Every album the Stones have released in the past 40 years has been described as their best since Some Girls (with the solitary exception of 1994’s Voodoo Lounge; though it’s likely that the one that did just evaded my Google search). Dirty Work (1986) received the accolade from Robert Christgau, the self-styled “dean of American rock criticism” as well as The New York Times; A Bigger Bang was hailed as such by Variety and the Village Voice. Jann Wenner, the professional rock sycophant who ran Rolling Stone for many years, went so far as to say Mick Jagger’s distinctly iffy 2001 solo album Goddess in the Doorway “surpasses all his solo work and any Rolling Stones album since Some Girls”.

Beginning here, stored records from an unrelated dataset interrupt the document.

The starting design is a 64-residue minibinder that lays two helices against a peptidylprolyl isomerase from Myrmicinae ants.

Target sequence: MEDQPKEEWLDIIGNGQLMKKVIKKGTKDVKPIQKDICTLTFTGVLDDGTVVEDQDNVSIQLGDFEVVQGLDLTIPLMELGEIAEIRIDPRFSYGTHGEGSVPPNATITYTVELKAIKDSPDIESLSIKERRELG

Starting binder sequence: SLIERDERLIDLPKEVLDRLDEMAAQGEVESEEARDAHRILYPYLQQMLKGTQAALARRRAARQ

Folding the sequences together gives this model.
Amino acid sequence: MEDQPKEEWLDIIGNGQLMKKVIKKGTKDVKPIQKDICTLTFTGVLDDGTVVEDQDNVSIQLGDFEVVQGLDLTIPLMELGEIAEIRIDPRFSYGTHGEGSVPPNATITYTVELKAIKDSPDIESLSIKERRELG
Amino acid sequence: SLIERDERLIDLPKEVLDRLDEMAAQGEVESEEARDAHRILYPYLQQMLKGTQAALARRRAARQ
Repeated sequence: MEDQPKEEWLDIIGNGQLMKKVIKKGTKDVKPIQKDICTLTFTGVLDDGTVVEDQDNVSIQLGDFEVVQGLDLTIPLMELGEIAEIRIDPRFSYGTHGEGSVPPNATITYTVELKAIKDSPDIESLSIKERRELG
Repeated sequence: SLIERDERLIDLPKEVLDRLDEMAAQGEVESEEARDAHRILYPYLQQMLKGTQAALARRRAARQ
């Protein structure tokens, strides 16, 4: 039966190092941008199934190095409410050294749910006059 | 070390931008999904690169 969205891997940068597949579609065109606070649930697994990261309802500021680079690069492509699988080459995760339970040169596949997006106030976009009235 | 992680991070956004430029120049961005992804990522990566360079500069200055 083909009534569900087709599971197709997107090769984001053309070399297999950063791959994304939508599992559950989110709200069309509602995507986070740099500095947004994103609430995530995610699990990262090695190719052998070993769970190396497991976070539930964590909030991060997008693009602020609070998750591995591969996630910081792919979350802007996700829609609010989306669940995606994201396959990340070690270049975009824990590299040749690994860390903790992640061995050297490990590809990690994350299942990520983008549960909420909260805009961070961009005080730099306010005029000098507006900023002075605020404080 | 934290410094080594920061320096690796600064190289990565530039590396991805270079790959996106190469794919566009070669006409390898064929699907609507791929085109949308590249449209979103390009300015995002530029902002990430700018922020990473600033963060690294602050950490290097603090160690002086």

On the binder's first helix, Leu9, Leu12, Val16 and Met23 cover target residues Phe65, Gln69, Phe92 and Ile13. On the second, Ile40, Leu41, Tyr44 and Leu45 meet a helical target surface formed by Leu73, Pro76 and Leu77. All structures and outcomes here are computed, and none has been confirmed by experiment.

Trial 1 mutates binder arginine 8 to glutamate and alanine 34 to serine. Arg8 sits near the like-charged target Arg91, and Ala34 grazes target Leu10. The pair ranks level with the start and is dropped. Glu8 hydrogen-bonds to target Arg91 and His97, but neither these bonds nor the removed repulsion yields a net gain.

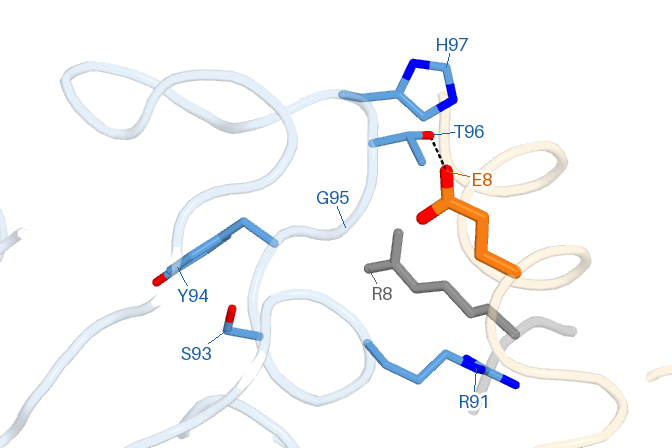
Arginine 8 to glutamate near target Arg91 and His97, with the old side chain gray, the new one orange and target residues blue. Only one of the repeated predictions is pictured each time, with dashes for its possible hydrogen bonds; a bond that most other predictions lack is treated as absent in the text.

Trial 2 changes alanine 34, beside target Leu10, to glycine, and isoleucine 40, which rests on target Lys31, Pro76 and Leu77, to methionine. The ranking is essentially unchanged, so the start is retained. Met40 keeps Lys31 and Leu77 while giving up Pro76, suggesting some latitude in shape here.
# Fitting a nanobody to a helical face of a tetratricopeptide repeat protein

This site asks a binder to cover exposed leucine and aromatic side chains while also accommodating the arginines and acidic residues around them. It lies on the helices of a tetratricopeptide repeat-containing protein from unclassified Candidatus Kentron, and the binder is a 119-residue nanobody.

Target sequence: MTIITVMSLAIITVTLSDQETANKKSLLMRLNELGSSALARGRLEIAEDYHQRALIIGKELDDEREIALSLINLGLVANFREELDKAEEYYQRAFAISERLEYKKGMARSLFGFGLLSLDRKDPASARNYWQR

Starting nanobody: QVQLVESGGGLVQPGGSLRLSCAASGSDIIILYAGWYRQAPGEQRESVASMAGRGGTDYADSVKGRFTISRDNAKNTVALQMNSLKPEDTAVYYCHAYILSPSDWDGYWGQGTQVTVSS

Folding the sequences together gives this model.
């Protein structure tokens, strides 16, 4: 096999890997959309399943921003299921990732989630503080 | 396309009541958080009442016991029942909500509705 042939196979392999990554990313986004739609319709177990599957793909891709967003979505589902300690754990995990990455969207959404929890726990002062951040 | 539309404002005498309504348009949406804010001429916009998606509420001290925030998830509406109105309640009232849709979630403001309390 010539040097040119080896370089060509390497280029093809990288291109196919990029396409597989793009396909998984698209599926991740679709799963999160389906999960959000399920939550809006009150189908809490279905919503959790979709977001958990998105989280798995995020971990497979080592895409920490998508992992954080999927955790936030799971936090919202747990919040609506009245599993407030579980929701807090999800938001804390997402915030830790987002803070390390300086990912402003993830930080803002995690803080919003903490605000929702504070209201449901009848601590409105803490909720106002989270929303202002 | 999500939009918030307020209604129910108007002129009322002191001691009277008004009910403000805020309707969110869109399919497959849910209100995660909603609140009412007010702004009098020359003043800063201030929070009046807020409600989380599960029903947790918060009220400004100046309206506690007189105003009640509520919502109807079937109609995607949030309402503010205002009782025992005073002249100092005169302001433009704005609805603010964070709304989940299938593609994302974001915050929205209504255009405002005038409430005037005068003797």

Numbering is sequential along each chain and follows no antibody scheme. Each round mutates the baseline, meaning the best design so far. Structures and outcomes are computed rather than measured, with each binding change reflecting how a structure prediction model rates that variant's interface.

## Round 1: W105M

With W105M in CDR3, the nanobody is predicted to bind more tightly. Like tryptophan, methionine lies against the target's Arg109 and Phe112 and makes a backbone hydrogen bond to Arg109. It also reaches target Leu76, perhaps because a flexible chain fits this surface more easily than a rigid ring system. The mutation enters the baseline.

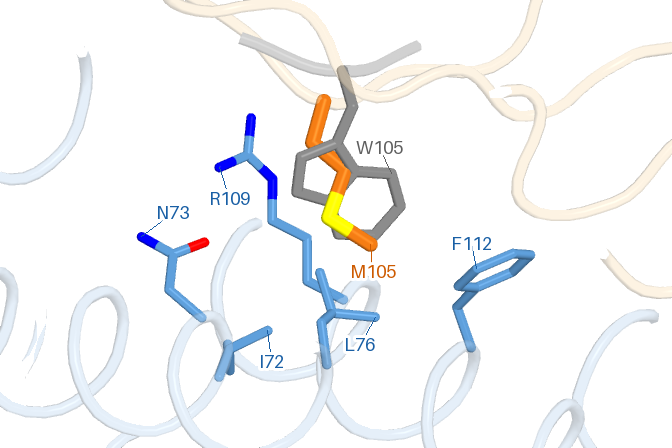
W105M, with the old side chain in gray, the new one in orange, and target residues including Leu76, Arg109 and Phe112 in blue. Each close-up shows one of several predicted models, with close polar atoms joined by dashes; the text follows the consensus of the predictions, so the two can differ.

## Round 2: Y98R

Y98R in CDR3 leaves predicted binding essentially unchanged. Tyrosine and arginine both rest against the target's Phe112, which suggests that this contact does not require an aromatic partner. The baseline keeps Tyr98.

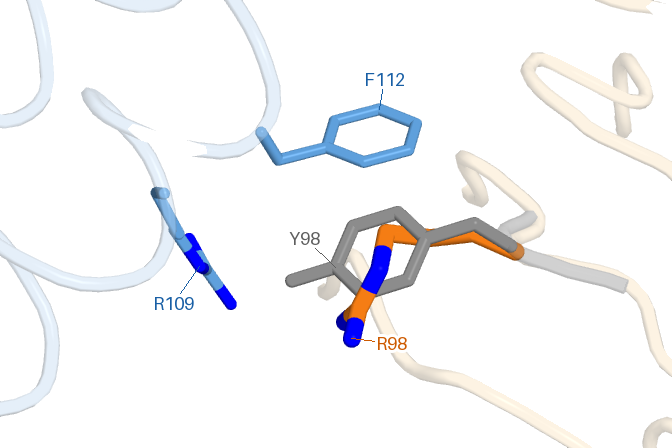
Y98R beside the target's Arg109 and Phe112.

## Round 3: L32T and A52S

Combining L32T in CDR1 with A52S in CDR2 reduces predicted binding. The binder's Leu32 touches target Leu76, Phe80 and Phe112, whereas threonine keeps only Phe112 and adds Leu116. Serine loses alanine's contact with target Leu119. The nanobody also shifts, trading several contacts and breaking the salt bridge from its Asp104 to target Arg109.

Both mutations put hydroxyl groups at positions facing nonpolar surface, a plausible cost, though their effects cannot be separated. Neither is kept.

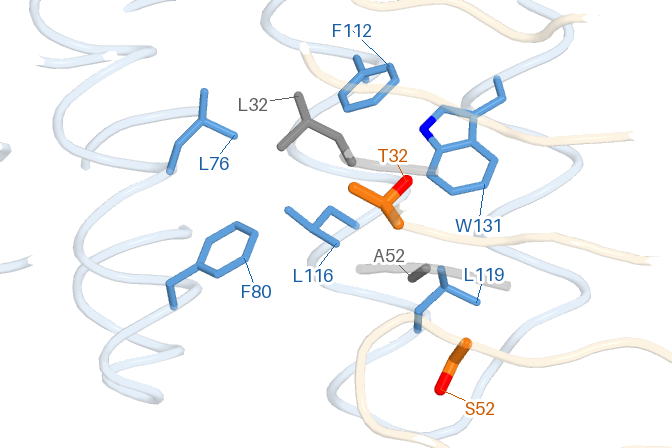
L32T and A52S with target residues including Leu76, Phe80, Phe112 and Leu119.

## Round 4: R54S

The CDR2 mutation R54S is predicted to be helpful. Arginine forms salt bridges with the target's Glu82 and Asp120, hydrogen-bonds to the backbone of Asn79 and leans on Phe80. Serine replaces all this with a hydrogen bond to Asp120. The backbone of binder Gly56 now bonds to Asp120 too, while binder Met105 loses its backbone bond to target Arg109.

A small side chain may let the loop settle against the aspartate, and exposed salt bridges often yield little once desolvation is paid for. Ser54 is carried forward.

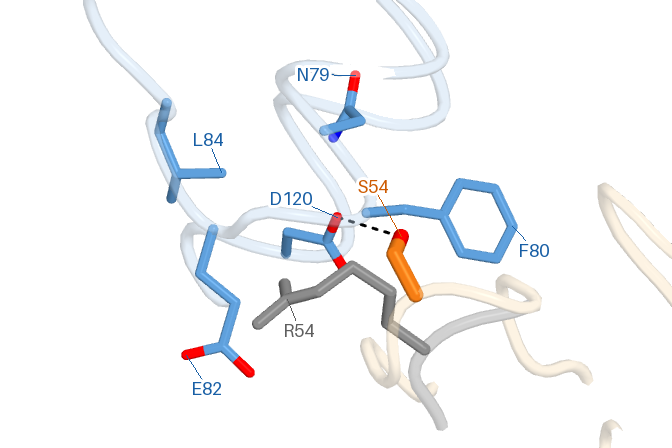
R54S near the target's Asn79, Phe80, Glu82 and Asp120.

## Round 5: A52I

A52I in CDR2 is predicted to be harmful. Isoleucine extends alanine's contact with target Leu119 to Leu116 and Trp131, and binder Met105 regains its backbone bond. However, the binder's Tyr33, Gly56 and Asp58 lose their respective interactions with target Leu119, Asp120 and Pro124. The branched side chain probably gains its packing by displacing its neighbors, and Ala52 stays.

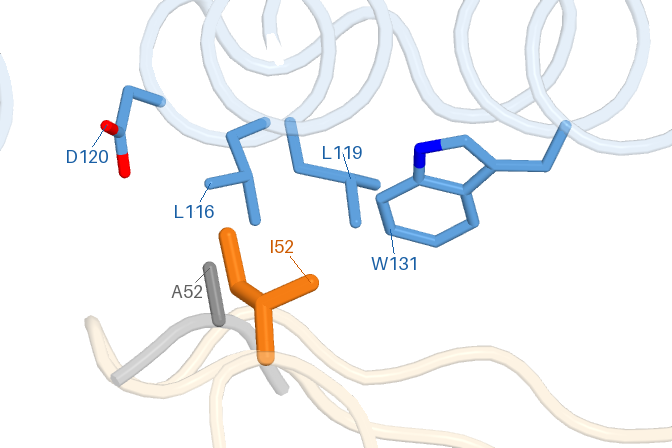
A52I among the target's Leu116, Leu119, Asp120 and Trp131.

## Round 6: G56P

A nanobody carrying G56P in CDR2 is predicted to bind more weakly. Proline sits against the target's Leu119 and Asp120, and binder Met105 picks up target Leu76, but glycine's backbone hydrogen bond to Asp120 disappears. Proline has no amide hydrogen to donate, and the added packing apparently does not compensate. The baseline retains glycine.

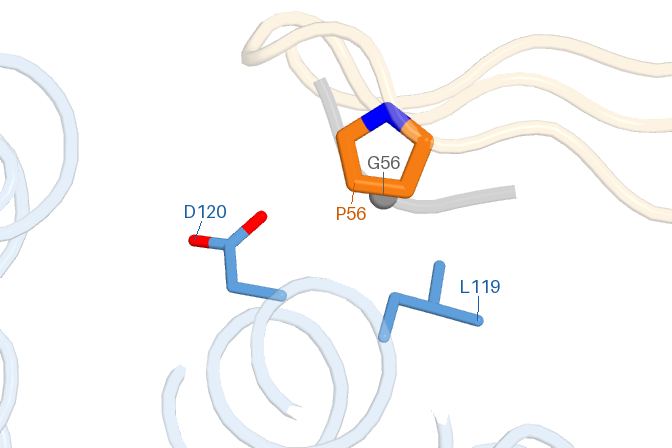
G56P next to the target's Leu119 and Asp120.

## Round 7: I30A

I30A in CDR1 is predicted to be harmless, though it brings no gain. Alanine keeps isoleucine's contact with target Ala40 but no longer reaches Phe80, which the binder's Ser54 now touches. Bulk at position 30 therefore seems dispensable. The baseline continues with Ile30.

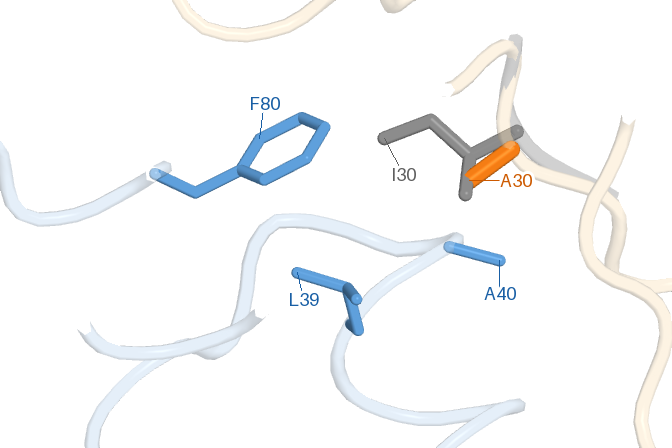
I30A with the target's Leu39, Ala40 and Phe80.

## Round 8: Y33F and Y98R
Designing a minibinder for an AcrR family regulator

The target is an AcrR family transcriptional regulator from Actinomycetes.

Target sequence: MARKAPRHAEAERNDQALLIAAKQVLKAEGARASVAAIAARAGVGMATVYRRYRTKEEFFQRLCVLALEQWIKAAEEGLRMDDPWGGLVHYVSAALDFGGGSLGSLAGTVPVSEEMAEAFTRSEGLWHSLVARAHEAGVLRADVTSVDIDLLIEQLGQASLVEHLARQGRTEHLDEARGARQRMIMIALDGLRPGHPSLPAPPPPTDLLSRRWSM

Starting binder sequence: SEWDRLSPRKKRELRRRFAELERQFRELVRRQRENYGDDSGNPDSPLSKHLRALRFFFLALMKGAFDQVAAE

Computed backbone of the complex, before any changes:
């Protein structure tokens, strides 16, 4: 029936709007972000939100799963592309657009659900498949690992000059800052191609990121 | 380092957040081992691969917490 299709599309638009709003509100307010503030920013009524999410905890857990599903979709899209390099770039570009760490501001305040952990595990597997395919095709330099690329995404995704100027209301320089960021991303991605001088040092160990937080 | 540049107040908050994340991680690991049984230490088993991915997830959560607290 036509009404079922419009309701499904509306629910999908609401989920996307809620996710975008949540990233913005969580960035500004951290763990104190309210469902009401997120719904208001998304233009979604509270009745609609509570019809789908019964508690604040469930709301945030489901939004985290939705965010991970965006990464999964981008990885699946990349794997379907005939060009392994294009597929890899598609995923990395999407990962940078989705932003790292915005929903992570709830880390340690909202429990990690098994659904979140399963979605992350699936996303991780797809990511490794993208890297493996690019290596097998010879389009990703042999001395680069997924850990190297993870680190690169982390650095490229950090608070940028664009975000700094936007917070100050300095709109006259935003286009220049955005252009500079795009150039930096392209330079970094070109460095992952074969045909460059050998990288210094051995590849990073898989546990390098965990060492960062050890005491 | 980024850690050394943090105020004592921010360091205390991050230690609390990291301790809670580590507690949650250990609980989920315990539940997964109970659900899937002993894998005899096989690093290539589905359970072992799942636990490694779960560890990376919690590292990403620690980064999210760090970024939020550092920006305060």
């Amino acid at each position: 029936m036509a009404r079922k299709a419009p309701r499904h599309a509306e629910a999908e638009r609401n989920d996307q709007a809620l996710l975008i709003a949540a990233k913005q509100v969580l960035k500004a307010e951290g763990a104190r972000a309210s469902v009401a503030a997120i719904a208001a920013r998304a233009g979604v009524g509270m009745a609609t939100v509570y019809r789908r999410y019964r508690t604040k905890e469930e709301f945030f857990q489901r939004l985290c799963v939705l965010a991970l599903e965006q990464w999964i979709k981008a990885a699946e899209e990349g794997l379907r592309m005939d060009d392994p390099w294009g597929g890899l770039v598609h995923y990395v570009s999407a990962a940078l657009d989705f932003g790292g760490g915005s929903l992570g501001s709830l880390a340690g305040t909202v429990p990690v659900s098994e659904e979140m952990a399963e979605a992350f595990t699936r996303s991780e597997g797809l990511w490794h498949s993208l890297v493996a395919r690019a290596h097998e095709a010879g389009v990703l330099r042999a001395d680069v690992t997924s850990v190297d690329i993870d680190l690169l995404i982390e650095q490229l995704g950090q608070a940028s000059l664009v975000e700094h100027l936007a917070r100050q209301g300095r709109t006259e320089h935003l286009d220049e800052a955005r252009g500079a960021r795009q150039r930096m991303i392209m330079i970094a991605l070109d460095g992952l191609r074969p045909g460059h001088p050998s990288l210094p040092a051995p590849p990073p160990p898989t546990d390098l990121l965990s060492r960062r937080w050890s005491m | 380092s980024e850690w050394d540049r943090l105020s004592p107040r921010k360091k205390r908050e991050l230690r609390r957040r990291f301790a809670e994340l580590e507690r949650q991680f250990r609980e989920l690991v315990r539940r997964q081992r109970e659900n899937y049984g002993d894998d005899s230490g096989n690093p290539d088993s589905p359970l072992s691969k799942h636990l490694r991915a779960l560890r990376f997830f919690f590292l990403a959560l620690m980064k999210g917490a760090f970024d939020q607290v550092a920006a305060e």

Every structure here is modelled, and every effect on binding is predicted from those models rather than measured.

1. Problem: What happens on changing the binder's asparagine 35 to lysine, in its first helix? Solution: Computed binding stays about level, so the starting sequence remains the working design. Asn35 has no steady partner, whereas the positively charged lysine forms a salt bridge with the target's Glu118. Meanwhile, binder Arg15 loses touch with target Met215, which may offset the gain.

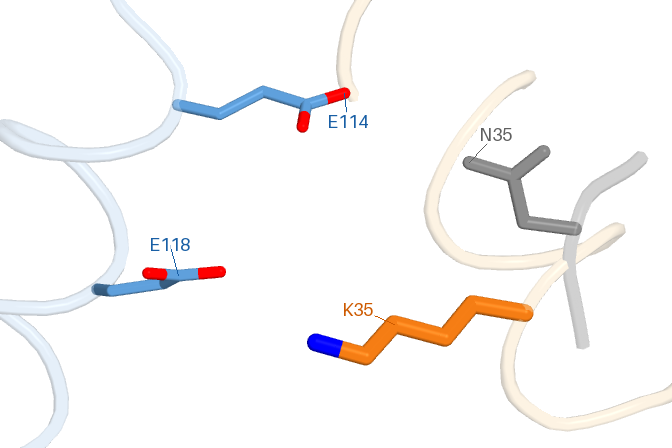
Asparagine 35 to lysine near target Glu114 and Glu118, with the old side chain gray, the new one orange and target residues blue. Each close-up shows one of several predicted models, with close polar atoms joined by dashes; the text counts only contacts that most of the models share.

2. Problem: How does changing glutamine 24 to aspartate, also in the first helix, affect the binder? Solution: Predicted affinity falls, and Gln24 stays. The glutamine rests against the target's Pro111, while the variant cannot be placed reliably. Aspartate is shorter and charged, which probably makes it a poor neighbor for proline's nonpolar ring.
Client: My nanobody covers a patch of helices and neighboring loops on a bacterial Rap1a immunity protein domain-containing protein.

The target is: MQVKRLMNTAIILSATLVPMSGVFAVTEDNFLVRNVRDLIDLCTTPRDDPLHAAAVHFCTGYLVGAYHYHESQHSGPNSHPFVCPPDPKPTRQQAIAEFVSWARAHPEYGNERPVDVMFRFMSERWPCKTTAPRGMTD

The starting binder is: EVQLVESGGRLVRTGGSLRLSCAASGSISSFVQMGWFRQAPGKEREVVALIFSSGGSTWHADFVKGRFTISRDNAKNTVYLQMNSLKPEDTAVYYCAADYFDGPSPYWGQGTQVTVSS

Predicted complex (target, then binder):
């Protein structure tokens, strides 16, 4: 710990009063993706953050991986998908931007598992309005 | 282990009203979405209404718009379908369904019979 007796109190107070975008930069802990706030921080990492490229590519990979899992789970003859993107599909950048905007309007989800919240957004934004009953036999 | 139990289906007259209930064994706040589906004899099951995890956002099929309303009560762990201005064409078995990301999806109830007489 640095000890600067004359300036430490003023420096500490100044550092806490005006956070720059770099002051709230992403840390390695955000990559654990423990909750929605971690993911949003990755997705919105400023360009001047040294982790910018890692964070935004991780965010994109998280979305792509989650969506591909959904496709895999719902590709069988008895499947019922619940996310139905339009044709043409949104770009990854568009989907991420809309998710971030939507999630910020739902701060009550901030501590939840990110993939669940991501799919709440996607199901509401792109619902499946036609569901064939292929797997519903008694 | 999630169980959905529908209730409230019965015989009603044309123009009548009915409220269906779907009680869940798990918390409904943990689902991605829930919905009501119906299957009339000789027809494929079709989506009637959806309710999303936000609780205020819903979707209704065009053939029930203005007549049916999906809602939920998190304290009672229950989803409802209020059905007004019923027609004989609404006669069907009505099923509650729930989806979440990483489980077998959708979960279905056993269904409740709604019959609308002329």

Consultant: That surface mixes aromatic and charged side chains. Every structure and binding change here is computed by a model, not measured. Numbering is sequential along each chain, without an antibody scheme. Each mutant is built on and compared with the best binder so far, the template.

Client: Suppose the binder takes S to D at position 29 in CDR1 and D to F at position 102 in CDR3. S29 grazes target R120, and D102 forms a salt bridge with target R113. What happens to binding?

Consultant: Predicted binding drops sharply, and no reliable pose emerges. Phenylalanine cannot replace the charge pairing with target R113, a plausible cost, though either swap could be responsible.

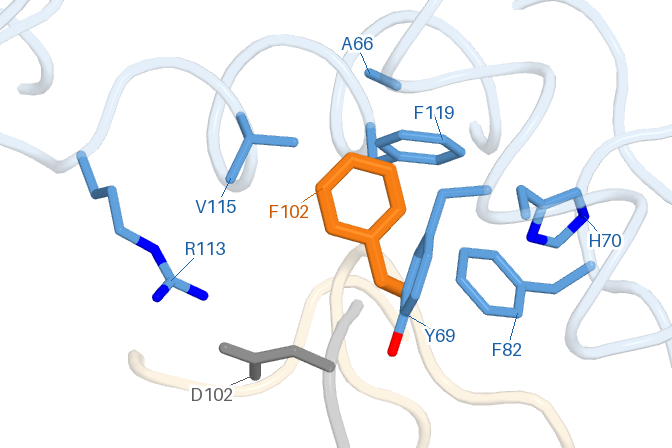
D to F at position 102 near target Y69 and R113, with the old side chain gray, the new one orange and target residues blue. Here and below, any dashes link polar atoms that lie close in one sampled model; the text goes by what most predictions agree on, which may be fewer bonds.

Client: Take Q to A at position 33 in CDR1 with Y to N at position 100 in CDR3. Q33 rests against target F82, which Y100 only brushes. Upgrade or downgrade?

Clearly, they can’t all have been the best Stones album since Some Girls, otherwise the Stones would have been on a continuing upward trajectory since 1983, which sadly but evidently just isn’t the case. The “best since” phenomenon isn’t unique to the Stones: for many years, every David Bowie album was applauded as his best since Scary Monsters (1980); Neil Young has had years of releasing his best record since Rust Never Sleeps (1979); with Bob Dylan, it’s often his best since 1975’s Blood on the Tracks.